ラジオ大阪でのアルバイト時代 〜リスナー(視聴者)との距離〜

2020-07-19

TVディレクターの仕事 とびだせ!えほん

t f B! P L
お早うございます。早起きディレクターです。
僕は大学生時代に大阪梅田の桜橋にあったラジオ大阪という放送局で1年ほどアルバイトをしていたことがあります。
「お元気ですか?ラジオ大阪です」という歌謡曲とニュースを軸にした朝の帯ワイド番組で、グループサウンズ出身の名司会者・水谷ひろしさんと福田まゆみさんのお二人がパーソナリティーをつとめていました。
もう40年近い昔の話です。


早起きがつらかった学生時代


その頃ぼくは西宮の香櫨園にあるボロアパートで大学5年目を迎えていました。
毎朝5時過ぎに起きては最寄りの阪神駅までダッシュ。
電車で30分ほど揺られて6時前に当時桜橋のサンケイビル2階にあったラジオ大阪に到着するやいなや、当日放送するレコードを準備したり、はがきを整理したりしてバタバタと7時過ぎからの本番に備えます。
いまでこそ「早起きディレクター」を名乗っていますが若い頃の5時起きはつらかった。
よく電車の中で二度寝をしていたものです。



ラジオリスナーとの親密性


そして放送が始まれば、次にかけるレコードをセットしながらリスナーからの電話の相手です。
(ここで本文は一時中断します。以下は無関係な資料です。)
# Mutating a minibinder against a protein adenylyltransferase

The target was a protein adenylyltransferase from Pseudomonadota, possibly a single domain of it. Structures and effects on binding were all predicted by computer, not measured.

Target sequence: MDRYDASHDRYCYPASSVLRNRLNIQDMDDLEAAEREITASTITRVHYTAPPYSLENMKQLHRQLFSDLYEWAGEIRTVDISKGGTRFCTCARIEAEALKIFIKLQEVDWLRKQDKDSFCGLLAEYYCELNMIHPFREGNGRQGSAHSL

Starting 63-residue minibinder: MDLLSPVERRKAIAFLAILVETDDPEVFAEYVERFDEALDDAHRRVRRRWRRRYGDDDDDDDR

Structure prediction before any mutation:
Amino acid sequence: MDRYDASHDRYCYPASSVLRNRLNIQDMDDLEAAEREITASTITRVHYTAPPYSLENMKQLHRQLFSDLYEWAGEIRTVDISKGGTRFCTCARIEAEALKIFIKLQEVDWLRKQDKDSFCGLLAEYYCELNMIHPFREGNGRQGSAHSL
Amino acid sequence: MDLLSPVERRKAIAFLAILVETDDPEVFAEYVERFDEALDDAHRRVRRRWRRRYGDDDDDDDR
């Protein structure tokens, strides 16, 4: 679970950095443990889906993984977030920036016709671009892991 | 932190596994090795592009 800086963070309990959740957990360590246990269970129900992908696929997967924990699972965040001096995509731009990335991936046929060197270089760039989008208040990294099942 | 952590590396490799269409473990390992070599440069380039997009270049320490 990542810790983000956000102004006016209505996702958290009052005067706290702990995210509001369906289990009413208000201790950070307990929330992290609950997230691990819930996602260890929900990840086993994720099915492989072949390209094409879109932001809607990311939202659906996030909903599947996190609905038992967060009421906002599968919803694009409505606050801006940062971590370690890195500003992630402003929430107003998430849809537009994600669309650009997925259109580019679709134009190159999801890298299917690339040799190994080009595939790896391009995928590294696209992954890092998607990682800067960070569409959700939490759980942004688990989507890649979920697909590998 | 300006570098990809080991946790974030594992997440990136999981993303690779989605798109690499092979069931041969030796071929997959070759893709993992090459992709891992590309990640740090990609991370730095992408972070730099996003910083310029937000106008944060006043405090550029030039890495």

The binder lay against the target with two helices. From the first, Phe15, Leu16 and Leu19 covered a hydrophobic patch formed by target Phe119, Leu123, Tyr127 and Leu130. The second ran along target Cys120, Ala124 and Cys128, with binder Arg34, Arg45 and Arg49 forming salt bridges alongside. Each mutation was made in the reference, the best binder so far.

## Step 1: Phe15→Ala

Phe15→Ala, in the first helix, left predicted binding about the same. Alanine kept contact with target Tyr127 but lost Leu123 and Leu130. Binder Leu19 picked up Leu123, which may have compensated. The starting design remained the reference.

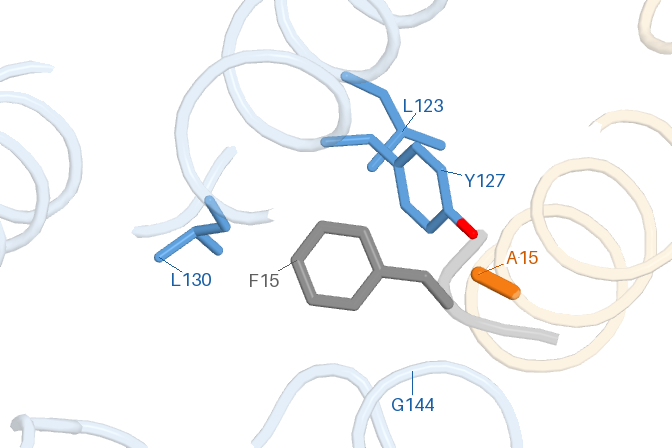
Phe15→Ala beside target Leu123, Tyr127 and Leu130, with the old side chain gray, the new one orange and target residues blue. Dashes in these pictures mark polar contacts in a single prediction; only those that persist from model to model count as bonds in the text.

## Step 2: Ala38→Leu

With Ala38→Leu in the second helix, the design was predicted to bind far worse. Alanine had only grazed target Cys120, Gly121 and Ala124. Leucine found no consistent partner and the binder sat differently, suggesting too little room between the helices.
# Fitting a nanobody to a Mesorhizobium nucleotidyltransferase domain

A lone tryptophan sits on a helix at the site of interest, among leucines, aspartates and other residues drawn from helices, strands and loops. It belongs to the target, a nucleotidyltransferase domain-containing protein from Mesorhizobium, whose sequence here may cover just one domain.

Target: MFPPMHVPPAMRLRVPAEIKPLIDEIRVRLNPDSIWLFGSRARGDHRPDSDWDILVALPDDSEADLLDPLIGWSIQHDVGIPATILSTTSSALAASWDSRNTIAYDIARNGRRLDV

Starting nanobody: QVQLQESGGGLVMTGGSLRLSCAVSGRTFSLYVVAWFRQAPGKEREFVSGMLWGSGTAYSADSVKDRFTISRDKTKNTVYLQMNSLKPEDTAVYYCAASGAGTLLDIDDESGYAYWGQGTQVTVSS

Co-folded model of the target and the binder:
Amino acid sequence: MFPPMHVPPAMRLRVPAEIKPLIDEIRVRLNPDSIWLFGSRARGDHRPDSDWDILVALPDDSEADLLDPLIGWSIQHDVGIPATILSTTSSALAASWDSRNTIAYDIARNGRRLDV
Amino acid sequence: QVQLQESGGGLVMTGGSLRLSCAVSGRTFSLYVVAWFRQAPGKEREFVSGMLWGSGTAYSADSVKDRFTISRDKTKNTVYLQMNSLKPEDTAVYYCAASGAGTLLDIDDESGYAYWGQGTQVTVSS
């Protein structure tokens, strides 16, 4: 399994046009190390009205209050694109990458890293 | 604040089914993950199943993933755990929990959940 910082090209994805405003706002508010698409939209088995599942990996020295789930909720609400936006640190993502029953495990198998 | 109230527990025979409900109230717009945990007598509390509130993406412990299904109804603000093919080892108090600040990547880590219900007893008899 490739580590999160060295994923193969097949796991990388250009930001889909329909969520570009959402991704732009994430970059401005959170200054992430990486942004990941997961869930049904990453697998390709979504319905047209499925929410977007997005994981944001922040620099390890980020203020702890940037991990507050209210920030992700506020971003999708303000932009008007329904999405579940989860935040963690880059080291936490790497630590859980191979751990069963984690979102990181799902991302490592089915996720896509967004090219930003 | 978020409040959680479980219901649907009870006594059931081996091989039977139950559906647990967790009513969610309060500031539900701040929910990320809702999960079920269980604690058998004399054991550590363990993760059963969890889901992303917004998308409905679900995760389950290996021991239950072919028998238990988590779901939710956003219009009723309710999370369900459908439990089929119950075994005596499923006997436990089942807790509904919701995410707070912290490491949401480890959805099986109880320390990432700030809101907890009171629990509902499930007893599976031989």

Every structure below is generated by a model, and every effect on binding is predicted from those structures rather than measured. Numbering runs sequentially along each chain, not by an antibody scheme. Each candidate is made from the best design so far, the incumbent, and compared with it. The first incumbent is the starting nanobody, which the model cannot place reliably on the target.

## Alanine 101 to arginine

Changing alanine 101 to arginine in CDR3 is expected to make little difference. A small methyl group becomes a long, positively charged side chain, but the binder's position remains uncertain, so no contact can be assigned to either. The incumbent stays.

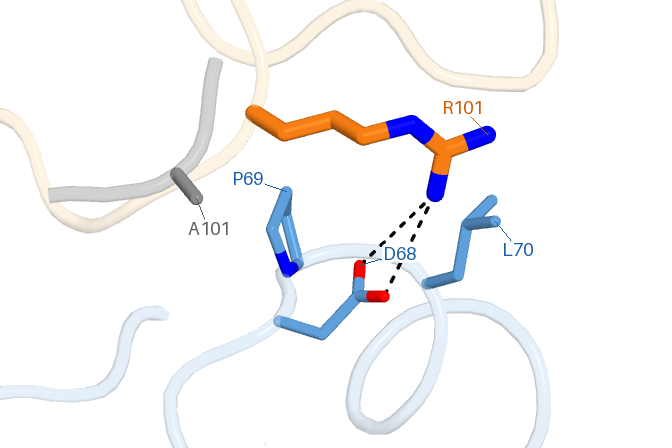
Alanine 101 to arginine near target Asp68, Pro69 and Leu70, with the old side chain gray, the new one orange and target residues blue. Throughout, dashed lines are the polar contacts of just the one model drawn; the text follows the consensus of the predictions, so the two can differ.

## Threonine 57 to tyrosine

リクエスト曲や日々のエピソードなどを聞いたりしながら、時には母親くらいの年齢の人からぐちや悩みを打ち明けられることもありました。
また目の見えない方や体の不自由な方からもよく相談をうけました。
「僕みたいな若造が話を聞いてよいのだろうか?」と疑問に思いながらも、リスナーさんたちとの妙に親密な距離感が心地よかったことを覚えています。
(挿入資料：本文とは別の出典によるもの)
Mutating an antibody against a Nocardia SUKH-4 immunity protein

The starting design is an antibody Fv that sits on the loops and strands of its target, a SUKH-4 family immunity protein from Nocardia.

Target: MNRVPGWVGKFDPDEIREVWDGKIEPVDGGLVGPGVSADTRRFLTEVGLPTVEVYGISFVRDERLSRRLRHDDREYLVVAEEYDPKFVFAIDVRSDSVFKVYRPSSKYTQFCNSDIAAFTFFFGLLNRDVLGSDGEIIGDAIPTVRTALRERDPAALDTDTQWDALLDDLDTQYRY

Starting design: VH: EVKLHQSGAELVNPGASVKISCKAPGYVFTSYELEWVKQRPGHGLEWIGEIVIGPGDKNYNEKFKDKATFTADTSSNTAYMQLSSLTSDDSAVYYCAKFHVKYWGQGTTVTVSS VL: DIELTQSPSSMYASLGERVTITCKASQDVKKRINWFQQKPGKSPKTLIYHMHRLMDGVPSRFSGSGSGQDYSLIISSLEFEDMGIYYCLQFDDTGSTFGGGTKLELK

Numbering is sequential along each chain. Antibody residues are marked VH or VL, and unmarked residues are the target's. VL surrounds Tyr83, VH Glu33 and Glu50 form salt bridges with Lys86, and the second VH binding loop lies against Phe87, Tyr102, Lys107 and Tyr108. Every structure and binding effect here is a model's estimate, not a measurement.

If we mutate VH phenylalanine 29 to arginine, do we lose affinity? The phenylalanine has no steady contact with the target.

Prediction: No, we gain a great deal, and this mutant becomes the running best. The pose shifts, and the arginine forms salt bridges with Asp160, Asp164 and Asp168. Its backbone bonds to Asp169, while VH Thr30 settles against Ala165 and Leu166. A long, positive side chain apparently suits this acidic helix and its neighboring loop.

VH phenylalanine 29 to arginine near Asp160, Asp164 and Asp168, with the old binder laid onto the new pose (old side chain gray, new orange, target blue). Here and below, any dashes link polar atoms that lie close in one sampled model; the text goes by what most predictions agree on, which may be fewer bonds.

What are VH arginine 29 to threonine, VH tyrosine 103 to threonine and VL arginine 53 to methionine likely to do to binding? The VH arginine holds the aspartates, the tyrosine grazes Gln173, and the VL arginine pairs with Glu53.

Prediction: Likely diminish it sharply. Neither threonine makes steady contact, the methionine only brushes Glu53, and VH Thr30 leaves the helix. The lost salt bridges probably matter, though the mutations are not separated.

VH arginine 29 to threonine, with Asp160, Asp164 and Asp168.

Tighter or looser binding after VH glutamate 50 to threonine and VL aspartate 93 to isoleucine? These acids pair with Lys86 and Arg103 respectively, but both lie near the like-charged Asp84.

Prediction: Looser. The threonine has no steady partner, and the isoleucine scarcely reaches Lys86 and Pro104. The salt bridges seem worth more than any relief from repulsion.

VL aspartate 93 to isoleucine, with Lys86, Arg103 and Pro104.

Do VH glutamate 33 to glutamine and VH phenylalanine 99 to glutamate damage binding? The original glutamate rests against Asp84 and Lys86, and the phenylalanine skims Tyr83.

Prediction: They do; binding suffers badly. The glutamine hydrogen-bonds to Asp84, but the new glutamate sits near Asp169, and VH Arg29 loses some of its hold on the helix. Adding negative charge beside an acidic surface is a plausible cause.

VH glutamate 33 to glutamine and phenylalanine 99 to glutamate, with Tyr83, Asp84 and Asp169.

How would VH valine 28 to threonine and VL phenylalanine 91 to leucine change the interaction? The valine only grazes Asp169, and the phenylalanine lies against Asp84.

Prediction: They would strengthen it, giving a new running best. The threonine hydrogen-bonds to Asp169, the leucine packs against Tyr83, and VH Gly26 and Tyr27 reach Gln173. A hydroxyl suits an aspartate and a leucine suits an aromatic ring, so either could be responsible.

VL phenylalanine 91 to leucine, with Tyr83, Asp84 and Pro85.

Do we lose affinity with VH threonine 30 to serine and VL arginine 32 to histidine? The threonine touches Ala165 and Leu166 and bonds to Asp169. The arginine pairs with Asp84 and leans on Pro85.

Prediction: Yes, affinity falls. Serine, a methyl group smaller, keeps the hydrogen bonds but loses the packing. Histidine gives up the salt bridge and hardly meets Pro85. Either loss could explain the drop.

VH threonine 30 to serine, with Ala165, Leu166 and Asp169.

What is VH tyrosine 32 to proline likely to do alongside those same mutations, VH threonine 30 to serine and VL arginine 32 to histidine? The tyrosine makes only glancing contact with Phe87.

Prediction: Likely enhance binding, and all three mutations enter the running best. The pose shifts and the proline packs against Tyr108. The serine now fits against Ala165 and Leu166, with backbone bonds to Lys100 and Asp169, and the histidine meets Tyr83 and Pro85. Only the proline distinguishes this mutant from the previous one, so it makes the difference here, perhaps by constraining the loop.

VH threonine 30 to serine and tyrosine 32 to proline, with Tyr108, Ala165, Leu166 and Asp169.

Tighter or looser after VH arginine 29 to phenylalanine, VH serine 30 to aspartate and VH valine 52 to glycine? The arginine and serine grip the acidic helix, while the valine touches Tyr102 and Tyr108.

ちょうど就職が決まらずに大学を留年していた時期で学費を稼ぐことが目的でしたが、月に8万円ほどのギャラでは学費どころか生活費にも事欠きました。
でもラジオ局で体験したことはその後にテレビの仕事をするようになってからも、とてもとても大きな影響を与えました。
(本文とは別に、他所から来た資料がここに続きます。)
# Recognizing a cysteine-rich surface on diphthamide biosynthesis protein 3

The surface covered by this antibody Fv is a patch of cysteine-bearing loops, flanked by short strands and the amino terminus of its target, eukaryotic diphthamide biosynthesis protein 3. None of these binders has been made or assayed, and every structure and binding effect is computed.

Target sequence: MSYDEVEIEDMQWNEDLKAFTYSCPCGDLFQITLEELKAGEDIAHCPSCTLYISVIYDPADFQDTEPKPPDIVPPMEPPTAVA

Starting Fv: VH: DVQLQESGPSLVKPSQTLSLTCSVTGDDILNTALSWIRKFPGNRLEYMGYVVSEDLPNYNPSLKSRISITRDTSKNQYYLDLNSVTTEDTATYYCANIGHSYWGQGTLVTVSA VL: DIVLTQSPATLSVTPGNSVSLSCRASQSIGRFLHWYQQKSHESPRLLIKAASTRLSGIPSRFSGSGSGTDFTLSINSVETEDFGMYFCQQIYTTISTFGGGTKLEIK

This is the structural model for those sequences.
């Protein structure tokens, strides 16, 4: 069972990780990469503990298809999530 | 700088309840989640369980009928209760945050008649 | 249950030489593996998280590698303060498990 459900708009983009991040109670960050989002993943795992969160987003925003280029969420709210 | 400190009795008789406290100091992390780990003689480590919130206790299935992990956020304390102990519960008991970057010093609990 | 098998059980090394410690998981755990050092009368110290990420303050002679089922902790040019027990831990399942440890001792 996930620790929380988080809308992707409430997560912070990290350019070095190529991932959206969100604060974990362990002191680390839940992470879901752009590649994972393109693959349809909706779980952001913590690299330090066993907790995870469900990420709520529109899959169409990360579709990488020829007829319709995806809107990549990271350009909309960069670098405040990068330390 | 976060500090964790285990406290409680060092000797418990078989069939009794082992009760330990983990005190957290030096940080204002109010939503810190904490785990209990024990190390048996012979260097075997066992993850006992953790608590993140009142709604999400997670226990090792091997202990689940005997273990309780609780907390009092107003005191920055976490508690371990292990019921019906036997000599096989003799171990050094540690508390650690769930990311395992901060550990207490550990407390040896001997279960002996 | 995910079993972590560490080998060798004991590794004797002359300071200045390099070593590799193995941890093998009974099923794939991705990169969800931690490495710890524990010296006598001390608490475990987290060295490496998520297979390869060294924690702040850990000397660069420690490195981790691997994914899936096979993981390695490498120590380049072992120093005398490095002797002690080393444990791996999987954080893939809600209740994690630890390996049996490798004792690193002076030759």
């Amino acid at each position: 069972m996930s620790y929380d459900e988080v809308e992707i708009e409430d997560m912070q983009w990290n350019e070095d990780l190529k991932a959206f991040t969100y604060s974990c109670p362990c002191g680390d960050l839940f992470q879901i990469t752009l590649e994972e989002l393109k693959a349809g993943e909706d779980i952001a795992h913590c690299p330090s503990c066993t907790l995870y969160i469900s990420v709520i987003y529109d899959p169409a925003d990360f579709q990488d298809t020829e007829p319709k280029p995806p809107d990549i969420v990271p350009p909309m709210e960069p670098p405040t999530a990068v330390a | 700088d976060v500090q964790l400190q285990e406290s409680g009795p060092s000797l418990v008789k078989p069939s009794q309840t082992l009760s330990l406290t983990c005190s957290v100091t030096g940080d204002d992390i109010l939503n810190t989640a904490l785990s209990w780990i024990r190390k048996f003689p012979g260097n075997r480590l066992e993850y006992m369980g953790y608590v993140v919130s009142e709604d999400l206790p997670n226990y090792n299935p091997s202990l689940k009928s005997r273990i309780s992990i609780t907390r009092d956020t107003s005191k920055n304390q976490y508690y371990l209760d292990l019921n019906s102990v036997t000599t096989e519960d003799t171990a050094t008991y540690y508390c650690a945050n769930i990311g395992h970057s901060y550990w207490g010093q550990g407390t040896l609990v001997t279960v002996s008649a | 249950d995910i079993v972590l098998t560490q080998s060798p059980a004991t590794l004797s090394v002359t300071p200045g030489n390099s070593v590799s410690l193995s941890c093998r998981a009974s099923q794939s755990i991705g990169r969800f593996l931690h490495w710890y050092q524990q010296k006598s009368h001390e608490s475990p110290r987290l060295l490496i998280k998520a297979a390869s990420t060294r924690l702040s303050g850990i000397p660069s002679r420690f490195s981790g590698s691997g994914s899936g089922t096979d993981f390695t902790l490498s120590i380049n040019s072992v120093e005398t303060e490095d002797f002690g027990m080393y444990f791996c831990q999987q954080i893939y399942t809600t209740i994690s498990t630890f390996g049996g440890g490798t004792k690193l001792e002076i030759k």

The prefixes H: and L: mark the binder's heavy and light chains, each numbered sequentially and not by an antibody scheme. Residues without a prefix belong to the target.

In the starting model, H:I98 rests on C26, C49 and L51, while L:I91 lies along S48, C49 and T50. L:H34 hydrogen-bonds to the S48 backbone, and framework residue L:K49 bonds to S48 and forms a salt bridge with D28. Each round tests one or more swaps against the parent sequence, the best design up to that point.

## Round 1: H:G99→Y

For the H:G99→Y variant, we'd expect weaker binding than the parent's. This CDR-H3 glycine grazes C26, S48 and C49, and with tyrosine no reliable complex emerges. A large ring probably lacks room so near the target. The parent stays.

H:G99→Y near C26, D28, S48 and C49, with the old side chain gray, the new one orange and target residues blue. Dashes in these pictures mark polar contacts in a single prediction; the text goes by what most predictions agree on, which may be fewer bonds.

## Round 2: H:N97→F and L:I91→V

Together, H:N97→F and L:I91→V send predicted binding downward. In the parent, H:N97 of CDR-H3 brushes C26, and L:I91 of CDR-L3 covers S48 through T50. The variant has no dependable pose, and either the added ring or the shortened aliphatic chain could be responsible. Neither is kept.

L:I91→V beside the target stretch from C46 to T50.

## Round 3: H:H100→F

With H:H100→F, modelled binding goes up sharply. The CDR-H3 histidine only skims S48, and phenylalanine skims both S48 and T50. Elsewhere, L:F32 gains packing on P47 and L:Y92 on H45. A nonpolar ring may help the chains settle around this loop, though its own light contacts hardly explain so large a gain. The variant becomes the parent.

テレビの距離感、ラジオの距離感、ネットメールの距離感


卒業後はラジオの世界から方針転換してテレビの世界で働くようになりました。
でもテレビスタジオで働きながら一番感じたのはテレビにおける人間同士の距離感の遠さでした。
ラジオとテレビの違いを僕なりに表現するとそれは「親密性の違い」です。
ラジオは出演者がマイクの前に座れば事ははじまりますがテレビはそうはいきません。
出演者の立ち位置、衣装、動きによって照明やマイク、カメラの位置を調整しなければなりません。だからなかなか本番がはじまりません。
そしてそのために犠牲になるのが現場でのそれぞれの人間の「親密性」です。

その後、紀行などのロケものが好きになったのもその「親密性」からです。
旅ものなどのロケに出ると、テレビと言えどもスタッフも出演者も途端に家族的になるから不思議です。それは今、担当している「とびだせ!えほん」も同様です。

ハガキに代わるメールでの親密性


最近はコロナの影響で視聴者からのメールをもとに「家で絵を描く企画」を何度か続けていますが、これは絵本作家の長谷川さんもかなり気に入っているようです。
ある日、収録の最中に長谷川さんがポツンと「これって昔のラジオみたいやな」とつぶやいたのが僕にはとても印象的でした。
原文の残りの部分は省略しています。